Was mich aber heute wirklich genervt hat, war das Verhalten der Leute. Ich bin ja hoffentlich nur für ein paar Tage nicht voll einsatzfähig, aber schon der erste Tag heute hat mir gelangt. Ich mag mir gar nicht vorstellen, wie es wäre, jeden Tag so schlecht auf den Füßen zu und auf das Wohlwollen meiner Mitmenschen angewiesen zu sein.

Es fängt damit an, dass einen jeder blöde anstarrt. (Wenigstens weiß ich an Tagen wie diesen, dass es am Humpeln liegt und nicht daran, dass mir ein Stück Pizza aus der Nase hängt.) Dazu kommen aber andere diverse Unverschämtheiten. Heute in der Kantine sah mich jemand auf eine Tür zu humpeln – und ließ sie vor meiner Nase zufallen. Das ist prinzipiell schon unhöflich, wenn jemand erkennbar schlecht auf den Füßen ist, aber noch mehr. Und jemanden erst aus dem Bus aussteigen zu lassen, ist ja generell nicht mehr in, aber mich fast umzurennen, während ich mich an das Geländer klammere, das ich beim Treppe abwärts gehen gerade brauche, ist SCHEISSE! Und weil ich den Spaß zum Glück nicht jeden Tag mitmachen muss, hab ich auch noch genug Energie, die Leute dafür anzupöbeln. Das hat auch viel Schönes, muss ich sagen. Am U-Bahn-Eingang lief mir eine Frau sehenden Auges direkt in den Weg und erwartete wohl, dass ich Platz mache. Hab ich nicht gemacht, denn die Frau humpelte im Gegensatz zu mir nicht. Da bin ich Arsch, da mach ich keinen Platz.  Und die Frau machte die Erfahrung, dass man einen Stoß auch mit Bänderdehnung besser abfedern kann, wenn man ihn erwartet.

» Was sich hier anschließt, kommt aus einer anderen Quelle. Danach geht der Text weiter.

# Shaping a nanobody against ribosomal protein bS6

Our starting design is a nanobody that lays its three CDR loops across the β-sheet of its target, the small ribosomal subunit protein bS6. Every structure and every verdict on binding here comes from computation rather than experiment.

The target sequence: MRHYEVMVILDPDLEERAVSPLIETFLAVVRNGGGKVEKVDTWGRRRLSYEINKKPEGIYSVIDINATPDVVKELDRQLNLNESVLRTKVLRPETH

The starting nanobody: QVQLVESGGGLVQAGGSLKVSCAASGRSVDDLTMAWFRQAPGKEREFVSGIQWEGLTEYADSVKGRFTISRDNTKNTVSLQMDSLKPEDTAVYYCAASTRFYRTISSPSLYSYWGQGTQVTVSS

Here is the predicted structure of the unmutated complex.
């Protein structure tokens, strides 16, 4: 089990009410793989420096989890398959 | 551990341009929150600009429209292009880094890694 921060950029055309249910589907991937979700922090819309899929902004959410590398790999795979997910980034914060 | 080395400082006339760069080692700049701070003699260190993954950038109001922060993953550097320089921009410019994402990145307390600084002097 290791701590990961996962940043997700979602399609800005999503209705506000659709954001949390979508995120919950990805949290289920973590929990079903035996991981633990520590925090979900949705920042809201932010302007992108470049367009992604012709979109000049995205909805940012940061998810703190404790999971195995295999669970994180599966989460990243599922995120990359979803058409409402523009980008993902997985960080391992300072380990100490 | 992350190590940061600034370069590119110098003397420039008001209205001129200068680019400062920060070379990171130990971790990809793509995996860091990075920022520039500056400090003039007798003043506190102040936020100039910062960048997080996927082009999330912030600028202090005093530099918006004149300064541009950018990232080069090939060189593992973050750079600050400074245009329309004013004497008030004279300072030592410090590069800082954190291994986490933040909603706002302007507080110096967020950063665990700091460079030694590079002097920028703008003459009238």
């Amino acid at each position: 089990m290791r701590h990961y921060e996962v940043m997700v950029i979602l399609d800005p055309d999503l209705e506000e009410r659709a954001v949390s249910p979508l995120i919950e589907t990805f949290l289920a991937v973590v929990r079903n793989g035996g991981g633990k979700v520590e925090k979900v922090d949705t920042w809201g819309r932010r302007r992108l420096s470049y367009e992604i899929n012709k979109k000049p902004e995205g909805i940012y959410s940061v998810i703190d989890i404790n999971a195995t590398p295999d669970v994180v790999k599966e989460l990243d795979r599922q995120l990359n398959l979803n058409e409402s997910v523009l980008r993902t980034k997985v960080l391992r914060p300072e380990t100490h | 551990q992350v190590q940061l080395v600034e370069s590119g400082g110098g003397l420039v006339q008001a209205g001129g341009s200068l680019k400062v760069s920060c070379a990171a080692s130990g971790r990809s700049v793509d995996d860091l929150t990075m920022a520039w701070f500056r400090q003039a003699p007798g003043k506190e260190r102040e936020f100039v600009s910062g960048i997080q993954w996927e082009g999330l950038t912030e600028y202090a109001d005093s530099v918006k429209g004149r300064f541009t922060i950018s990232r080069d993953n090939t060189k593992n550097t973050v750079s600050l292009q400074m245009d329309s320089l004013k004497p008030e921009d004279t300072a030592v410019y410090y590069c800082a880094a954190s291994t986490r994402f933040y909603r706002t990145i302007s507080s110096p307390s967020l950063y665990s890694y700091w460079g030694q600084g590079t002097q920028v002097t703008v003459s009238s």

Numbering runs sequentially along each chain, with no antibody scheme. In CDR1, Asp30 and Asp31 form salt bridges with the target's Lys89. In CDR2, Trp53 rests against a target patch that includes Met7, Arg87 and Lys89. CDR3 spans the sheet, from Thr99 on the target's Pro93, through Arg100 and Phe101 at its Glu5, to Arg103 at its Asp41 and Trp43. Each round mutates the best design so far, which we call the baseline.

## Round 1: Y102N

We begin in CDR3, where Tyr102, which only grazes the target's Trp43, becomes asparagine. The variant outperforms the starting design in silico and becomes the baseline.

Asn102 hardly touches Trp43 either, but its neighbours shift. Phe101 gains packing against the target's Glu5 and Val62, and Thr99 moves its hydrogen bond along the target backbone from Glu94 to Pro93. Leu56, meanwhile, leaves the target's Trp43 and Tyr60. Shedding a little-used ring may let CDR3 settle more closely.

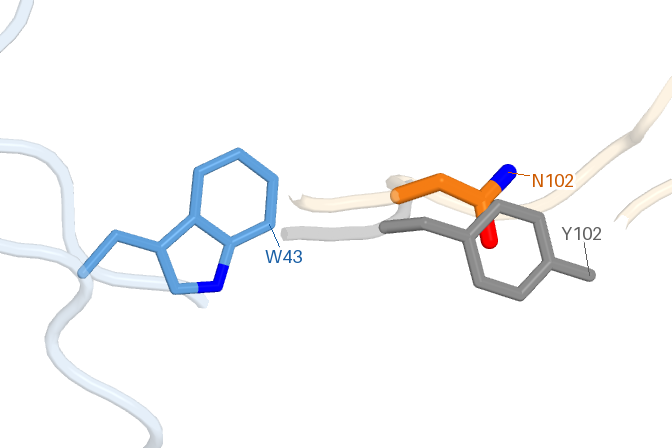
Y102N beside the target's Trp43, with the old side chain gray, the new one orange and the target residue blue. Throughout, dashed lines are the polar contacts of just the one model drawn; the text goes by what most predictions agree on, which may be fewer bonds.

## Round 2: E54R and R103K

Ich weiß, dass meine Umwelt das wieder einen Dreck interessiert, aber ein bisschen mehr Rücksichtnahme gegenüber leicht angeschlagenen Mitmenschen kann viel helfen. Denn nicht alle sind nach einer Woche wieder fit, manche müssen sich ihre ganzes Leben mit einer Behinderung oder ähnlichem auseinandersetzen* – und da hilft es, wenn man sich jeden Tag nicht auch noch mit 30 IDIOTEN AUSEINANDERSETZEN MUSS, DIE EINEM DURCHS BILD LAUFEN!

*Ja ja, so einen Text sollte man nicht nur schreiben, wenn es einen selbst betrifft, es passt aber grad nun mal so gut.